Cuando el sistema permite el error

Sin embargo, lo que el informe y el posterior relevo de la junta directiva del Instituto sugieren es que, más allá de un episodio puntual, el sistema de regulación no funciona (o no conviene que funcione). De lo contrario, no se habría permitido que un médico de reputación dudosa hubiese operado en el Karolinska, especialmente teniendo en cuenta que en 2013 fue renovado sin ninguna evaluación de sus actividades”. El informe añade que “la circunstancia puede explicar pero no excusar los fallos a la hora de manejar el proceso de contratación”. No se trata tanto de que el Instituto estuviese equivocado con Macchiarini, sino que debería haber realizado todas las comprobaciones necesarias antes de dar luz verde a su contratación.
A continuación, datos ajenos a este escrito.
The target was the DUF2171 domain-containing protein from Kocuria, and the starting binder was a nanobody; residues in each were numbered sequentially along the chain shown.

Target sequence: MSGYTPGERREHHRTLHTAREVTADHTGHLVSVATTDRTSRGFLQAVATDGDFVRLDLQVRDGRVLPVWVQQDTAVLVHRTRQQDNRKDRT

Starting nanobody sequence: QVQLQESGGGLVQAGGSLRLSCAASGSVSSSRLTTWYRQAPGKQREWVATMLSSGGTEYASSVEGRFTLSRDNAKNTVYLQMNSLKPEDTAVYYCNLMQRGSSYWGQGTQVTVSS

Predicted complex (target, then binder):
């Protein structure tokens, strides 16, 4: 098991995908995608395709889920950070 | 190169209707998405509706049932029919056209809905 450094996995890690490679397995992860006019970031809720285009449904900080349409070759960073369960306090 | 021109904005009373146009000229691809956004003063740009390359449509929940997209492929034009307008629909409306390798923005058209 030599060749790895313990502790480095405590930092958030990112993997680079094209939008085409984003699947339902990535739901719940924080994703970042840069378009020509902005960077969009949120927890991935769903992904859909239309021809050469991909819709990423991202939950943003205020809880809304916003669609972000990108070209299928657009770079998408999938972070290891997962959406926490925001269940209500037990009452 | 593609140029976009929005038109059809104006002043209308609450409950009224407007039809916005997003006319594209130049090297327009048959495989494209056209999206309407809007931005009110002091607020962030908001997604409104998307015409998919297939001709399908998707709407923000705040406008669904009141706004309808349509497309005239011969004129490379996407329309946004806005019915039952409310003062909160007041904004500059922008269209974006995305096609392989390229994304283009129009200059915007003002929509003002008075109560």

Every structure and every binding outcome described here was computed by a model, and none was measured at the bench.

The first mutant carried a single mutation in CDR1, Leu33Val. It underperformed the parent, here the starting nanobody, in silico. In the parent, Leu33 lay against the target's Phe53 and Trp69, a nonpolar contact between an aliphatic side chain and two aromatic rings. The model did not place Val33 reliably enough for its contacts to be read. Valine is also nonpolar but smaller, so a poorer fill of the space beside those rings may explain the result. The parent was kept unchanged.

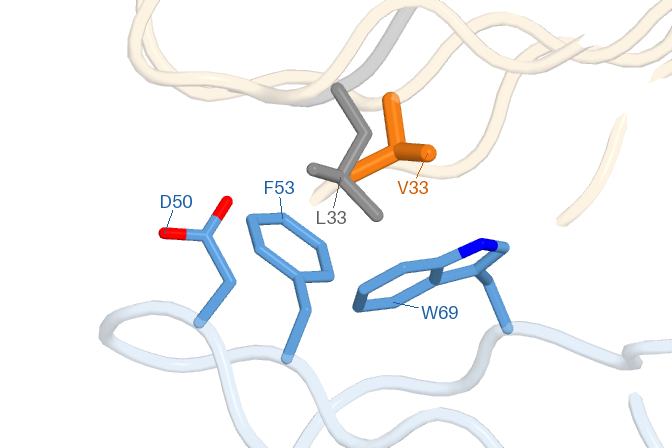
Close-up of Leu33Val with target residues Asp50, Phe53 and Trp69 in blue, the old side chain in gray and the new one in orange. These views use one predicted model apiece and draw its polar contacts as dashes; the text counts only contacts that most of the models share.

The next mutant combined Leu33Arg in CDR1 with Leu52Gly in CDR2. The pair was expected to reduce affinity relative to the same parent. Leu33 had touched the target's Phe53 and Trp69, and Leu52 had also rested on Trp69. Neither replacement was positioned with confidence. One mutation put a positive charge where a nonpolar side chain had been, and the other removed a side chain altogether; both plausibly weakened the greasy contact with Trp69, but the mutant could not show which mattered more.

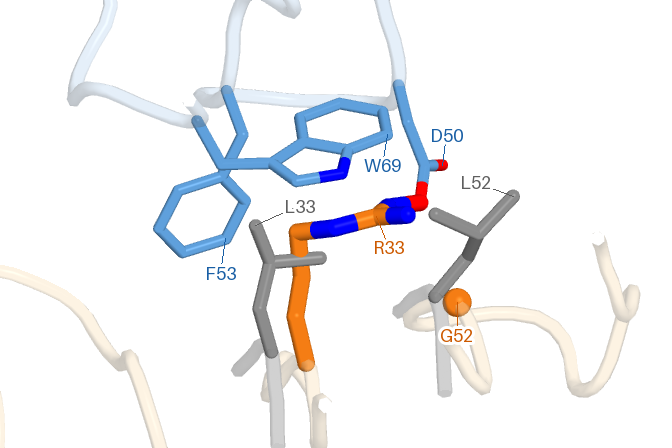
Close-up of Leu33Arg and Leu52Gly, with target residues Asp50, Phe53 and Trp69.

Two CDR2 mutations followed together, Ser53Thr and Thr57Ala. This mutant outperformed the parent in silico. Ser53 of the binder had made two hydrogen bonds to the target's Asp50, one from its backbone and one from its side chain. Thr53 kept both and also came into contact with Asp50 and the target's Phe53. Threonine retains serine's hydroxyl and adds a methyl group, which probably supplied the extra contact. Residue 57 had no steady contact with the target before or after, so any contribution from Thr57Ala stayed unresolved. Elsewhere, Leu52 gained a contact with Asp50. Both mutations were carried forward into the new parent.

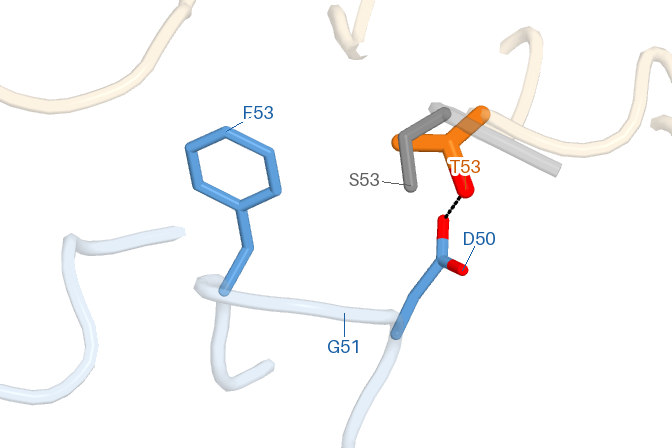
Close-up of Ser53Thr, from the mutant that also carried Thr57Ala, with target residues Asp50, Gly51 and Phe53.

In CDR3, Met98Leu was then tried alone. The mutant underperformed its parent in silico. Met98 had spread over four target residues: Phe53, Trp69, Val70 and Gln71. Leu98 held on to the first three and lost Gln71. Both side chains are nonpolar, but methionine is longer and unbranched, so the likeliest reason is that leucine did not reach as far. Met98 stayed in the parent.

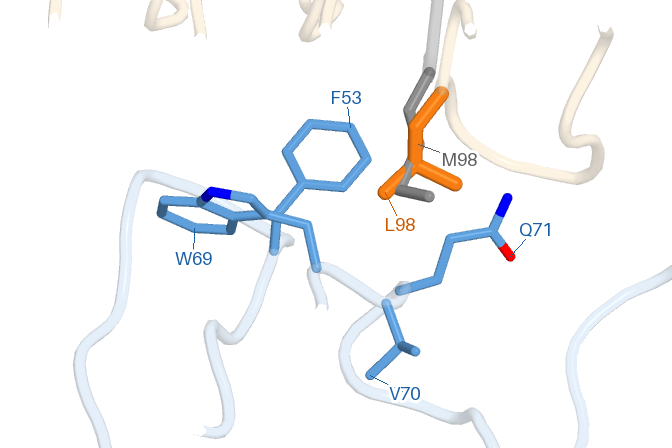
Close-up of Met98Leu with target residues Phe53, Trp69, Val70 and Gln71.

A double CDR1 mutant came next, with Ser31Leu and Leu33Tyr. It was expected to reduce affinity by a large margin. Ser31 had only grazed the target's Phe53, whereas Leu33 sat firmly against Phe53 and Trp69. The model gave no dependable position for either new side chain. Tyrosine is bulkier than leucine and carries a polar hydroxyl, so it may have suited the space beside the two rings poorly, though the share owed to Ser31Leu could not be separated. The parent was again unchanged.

El Karolinska utilizó a menudo las operaciones para promocionarse, conscientes de la poderosa carta de presentación mediática que suponía

Tanto más cuando, como señala el informe, el Instituto tiene la responsabilidad en las operaciones que se llevaron a cabo en sus quirófanos. Aquí es donde se encuentra la clave del escándalo: el Karolinska utilizó a menudo las operaciones para promocionarse, conscientes de la poderosa carta de presentación mediática que suponía y que también les permitía para justificar sus inversiones económicas. El informe señala que “por ejemplo, las operaciones han sido consideradas como éxitos de investigación en las evaluaciones del KI sobre el uso de su financiación”.

Cada uno de los seis casos de mala praxis científica de Macchiarini fue tratado de forma diferente. En algunos no se hizo nada, otros se trasladaron al Comité Ético del Instituto, y a veces se contó con un investigador externo. Sin embargo, una vez más, el informe señala que se cometieron irregularidades a la hora de tratar estos episodios. En uno de ellos, se tardó seis meses en notificar al médico desde que la queja fue entregada.
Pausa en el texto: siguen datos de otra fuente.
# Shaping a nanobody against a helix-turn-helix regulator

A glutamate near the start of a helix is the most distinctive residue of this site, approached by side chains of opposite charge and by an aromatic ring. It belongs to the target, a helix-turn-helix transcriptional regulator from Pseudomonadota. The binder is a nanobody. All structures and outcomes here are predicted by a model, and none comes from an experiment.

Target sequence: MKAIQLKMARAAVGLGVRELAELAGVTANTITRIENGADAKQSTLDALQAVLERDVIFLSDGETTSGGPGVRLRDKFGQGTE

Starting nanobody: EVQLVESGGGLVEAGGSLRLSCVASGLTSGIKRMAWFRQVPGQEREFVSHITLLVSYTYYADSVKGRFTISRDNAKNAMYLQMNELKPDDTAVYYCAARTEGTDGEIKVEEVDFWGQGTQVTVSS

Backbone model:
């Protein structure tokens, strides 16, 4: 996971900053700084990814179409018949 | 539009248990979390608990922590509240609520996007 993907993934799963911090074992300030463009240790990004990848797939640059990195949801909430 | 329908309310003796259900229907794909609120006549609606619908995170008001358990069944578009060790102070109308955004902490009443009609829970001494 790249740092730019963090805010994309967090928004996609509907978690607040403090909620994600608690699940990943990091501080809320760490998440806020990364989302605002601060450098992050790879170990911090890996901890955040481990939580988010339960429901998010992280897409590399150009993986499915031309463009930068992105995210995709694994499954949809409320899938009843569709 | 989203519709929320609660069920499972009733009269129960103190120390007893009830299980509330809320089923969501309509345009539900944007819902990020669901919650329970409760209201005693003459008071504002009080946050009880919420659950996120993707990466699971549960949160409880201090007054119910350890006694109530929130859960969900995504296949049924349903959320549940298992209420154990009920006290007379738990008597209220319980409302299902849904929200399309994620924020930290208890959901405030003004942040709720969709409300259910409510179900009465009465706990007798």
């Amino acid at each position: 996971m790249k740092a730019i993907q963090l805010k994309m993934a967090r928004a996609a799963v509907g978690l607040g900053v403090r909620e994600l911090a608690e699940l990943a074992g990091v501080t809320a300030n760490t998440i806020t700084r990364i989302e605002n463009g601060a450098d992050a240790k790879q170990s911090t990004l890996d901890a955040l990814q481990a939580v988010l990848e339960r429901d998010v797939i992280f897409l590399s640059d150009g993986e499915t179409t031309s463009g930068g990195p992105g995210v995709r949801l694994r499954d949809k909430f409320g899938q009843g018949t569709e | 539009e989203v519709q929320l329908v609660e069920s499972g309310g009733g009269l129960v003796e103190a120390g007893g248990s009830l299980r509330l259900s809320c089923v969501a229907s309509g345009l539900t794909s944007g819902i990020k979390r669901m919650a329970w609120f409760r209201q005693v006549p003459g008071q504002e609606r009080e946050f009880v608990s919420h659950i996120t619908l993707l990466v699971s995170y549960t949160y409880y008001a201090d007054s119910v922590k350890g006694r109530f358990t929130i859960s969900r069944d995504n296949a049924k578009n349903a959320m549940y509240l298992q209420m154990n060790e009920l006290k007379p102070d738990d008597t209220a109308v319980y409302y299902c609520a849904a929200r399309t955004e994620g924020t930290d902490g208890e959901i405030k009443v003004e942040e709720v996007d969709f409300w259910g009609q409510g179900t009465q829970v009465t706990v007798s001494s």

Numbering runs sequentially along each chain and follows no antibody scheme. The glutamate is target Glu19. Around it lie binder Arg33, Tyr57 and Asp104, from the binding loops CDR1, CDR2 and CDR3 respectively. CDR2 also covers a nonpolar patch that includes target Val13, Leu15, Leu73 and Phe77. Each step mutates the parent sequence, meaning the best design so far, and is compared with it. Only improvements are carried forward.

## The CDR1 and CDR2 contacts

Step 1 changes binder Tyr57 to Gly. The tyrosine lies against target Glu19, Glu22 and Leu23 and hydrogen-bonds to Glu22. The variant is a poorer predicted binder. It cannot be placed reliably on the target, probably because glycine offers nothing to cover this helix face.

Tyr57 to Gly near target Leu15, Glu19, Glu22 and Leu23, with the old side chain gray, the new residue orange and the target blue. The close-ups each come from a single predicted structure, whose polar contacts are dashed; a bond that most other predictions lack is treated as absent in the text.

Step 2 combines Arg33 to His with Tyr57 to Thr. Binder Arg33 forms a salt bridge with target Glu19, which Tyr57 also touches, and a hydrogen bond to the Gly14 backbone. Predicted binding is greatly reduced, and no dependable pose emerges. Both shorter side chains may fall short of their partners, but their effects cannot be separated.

El profesor Anders Hamsten (a la derecha) acompaña a la reina Silvia de Suecia, al presidente indio Pranab Mukherjee y al rey Carl Gustaf durante una visita al Instituto Nobel. (Reuters)
El profesor Anders Hamsten (a la derecha) acompaña a la reina Silvia de Suecia, al presidente indio Pranab Mukherjee y al rey Carl Gustaf durante una visita al Instituto Nobel. (Reuters)
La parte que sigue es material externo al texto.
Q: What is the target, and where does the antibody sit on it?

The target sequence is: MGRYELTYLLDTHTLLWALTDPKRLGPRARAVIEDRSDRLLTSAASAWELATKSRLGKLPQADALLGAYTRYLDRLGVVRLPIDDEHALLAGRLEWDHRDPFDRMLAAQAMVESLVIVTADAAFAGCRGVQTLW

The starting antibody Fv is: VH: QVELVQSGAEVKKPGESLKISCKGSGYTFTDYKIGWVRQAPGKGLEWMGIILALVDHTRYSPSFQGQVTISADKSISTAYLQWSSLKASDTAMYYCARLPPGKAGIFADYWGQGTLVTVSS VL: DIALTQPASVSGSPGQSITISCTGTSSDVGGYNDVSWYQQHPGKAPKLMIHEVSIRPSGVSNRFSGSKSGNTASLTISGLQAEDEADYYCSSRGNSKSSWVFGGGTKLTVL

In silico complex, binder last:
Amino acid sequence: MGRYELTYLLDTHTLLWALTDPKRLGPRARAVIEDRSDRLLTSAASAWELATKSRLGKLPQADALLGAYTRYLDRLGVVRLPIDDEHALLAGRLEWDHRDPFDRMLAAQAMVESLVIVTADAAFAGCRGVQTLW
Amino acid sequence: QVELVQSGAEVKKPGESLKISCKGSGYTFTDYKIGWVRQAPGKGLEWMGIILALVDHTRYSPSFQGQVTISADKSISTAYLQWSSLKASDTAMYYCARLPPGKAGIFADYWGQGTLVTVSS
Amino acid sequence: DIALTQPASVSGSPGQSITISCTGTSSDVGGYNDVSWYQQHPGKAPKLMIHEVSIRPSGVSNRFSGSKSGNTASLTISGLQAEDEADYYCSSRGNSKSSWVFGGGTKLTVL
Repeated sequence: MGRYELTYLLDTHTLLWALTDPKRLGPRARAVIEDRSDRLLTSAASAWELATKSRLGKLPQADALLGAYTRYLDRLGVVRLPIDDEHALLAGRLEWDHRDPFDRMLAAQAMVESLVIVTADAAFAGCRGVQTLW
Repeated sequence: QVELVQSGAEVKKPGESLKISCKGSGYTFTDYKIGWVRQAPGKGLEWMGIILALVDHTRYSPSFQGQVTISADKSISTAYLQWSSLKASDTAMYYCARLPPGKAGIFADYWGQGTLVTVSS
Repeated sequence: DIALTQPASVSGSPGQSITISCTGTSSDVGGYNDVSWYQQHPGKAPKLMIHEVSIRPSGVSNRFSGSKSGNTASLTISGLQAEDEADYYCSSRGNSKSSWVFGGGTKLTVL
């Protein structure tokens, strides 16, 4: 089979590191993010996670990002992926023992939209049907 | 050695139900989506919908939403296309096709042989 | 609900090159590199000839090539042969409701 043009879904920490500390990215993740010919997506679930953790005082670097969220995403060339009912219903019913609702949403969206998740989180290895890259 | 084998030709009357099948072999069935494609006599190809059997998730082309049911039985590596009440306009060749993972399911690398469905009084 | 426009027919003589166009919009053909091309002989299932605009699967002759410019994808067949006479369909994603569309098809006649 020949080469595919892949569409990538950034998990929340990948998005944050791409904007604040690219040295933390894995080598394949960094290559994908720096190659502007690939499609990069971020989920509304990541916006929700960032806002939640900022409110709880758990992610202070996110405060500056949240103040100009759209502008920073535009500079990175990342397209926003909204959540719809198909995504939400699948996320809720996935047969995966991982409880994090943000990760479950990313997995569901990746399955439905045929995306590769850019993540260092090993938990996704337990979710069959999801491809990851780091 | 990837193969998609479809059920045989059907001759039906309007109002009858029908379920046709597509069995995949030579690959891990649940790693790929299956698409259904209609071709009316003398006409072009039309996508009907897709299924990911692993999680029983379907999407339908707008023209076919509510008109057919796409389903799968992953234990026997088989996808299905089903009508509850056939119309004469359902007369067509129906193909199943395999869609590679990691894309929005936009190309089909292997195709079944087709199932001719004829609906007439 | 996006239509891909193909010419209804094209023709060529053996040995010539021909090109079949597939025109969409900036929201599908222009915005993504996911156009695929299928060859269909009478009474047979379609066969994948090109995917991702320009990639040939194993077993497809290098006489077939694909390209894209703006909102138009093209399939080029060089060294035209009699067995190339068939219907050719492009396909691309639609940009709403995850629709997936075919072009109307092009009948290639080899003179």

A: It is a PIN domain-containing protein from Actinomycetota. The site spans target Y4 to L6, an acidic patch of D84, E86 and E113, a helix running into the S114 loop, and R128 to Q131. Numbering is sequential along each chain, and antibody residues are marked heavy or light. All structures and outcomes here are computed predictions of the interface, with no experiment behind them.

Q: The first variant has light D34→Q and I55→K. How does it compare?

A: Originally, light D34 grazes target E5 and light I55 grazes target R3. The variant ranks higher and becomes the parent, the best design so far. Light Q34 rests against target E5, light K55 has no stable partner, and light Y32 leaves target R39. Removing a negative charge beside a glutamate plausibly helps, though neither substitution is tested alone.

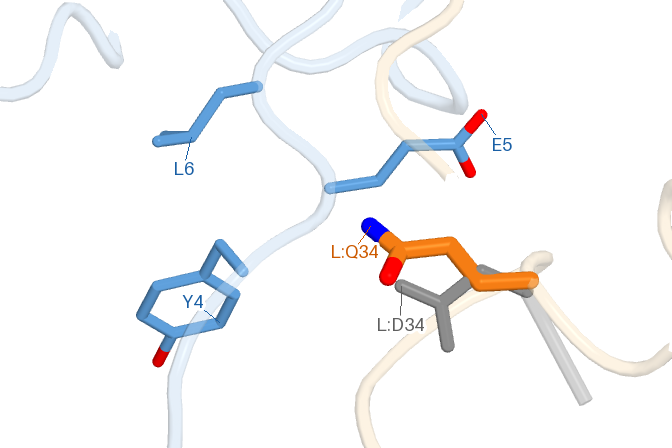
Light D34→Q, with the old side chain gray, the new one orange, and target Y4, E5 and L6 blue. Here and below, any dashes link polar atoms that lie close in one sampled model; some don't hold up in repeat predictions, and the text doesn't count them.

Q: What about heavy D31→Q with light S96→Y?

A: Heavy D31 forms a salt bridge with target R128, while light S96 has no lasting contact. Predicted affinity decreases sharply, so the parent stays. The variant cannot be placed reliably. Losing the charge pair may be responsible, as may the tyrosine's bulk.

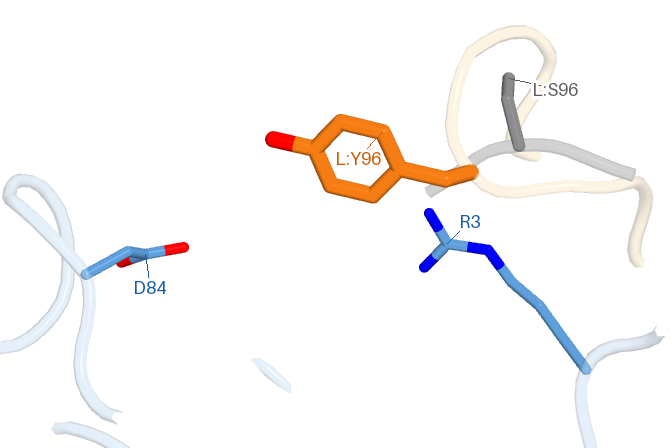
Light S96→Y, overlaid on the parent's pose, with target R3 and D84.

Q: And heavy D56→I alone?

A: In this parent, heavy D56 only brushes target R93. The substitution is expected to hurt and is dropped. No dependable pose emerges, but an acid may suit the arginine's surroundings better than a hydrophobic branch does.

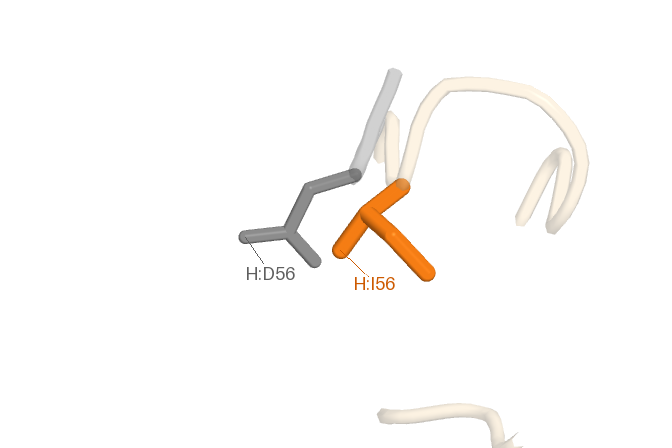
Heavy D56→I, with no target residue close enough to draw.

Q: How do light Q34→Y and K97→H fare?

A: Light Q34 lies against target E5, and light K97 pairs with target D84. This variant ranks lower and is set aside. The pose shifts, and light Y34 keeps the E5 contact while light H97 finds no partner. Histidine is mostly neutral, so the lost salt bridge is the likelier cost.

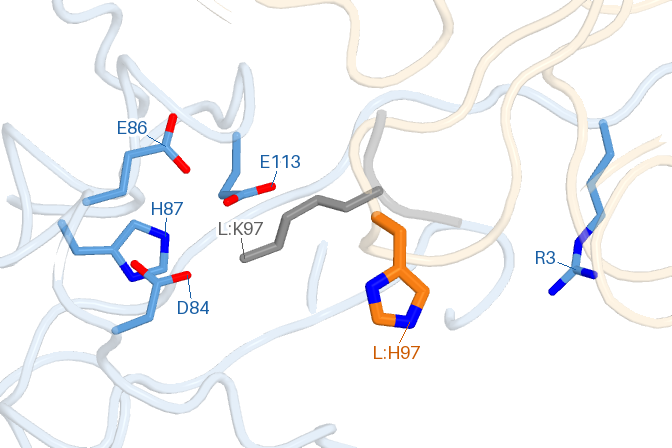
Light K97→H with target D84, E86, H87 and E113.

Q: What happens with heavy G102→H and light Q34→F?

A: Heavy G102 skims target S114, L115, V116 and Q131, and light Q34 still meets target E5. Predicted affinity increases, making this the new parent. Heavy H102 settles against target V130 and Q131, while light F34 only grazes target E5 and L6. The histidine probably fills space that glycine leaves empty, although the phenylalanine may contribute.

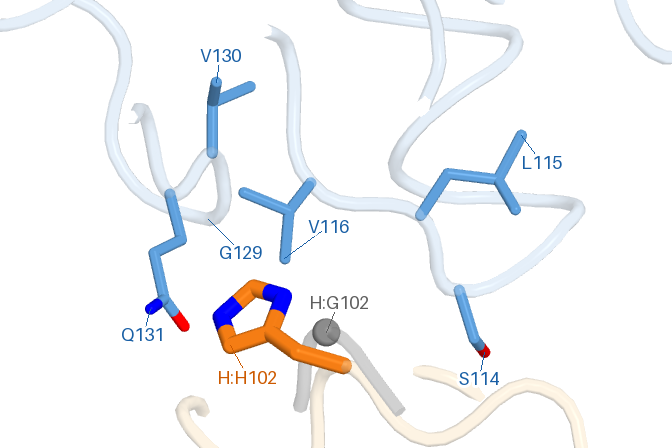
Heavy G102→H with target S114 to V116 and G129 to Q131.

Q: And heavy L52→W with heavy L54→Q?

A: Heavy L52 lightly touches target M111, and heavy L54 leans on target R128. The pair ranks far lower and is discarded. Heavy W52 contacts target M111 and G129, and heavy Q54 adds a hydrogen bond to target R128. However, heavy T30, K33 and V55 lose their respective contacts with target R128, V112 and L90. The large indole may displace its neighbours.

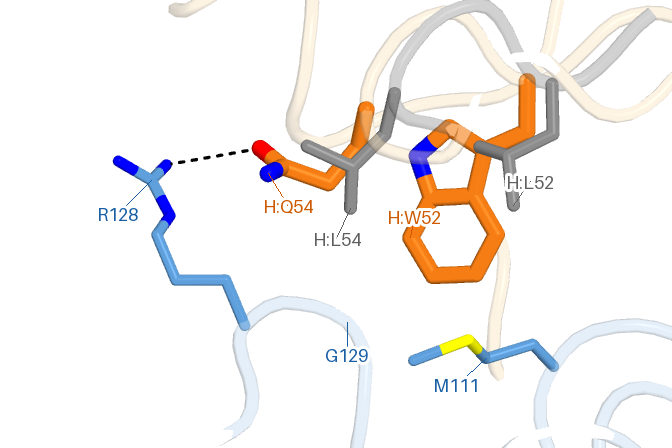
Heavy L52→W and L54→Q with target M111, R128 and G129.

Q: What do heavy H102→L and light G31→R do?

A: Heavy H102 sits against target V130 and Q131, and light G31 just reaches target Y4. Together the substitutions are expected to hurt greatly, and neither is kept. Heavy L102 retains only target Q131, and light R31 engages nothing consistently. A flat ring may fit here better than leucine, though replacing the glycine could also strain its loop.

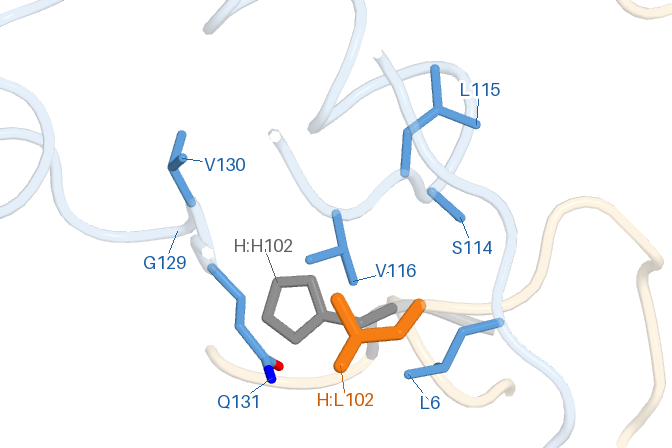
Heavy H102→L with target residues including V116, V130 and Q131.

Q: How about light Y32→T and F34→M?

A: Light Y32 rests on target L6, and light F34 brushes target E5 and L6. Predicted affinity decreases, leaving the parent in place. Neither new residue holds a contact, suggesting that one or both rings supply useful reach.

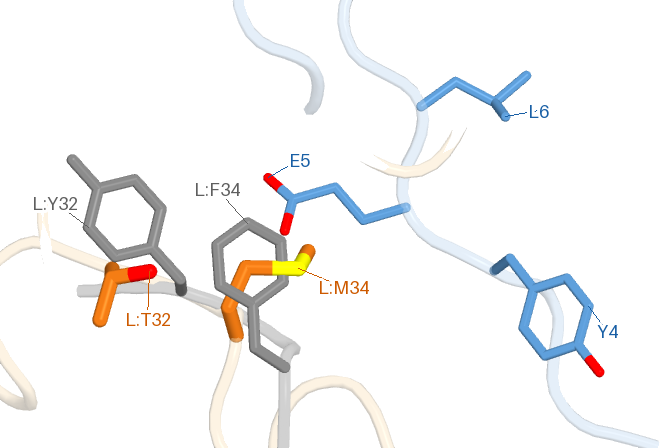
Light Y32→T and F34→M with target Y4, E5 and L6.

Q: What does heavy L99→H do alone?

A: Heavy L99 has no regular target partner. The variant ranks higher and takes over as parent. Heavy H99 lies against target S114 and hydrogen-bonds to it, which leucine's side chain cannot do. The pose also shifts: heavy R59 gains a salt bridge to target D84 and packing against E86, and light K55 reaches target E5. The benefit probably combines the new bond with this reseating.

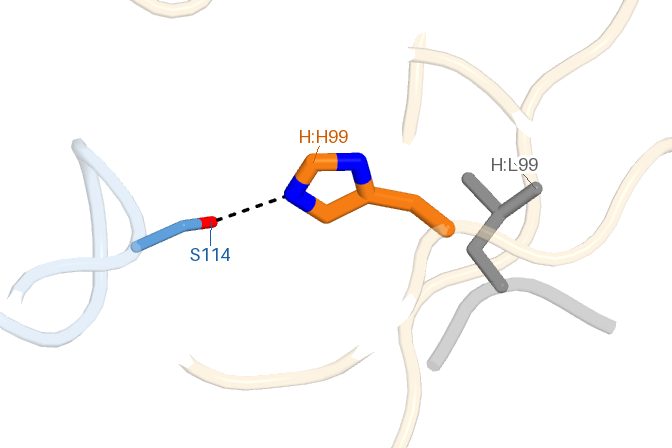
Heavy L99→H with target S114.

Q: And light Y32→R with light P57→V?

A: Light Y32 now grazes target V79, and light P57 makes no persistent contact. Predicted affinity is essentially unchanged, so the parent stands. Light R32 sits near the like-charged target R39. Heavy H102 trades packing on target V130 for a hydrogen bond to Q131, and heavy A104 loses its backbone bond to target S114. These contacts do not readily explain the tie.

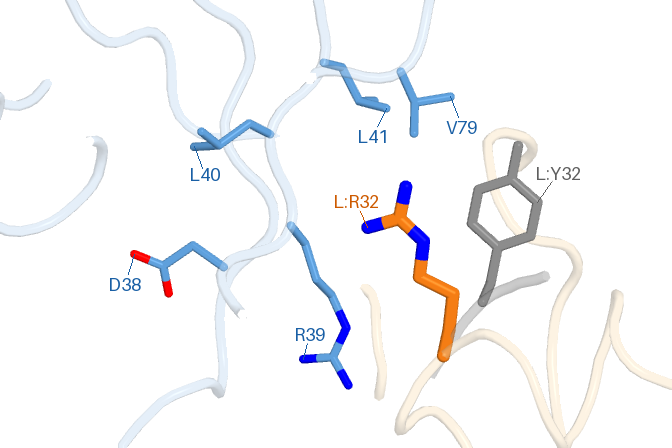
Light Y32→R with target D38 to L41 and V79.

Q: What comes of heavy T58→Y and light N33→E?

Como ocurre cada vez que ocurre algo así las autoridades han solicitado la revisión de las herramientas de supervisión para evitar que vuelva a ocurrir algo semejante. Si algo demuestra este caso es que el abuso de poder individual a la hora de promover la contratación de alguien de dudosa reputación de manera unilateral se ha visto respaldada por la ausencia de mecanismos que lo evitasen y, sobre todo, por la inacción de una junta que probablemente veía en Macchiarini la mejor forma de sumarse un tanto. La misma que, en parte, elige a los próximos Premios Nobel

Extrapolado al resto del mundo sanitario, es una advertencia ante los mecanismos de contratación de hospitales y centros de salud en los cuales los intereses particulares de sus dirigentes pueden imponerse a los de los pacientes.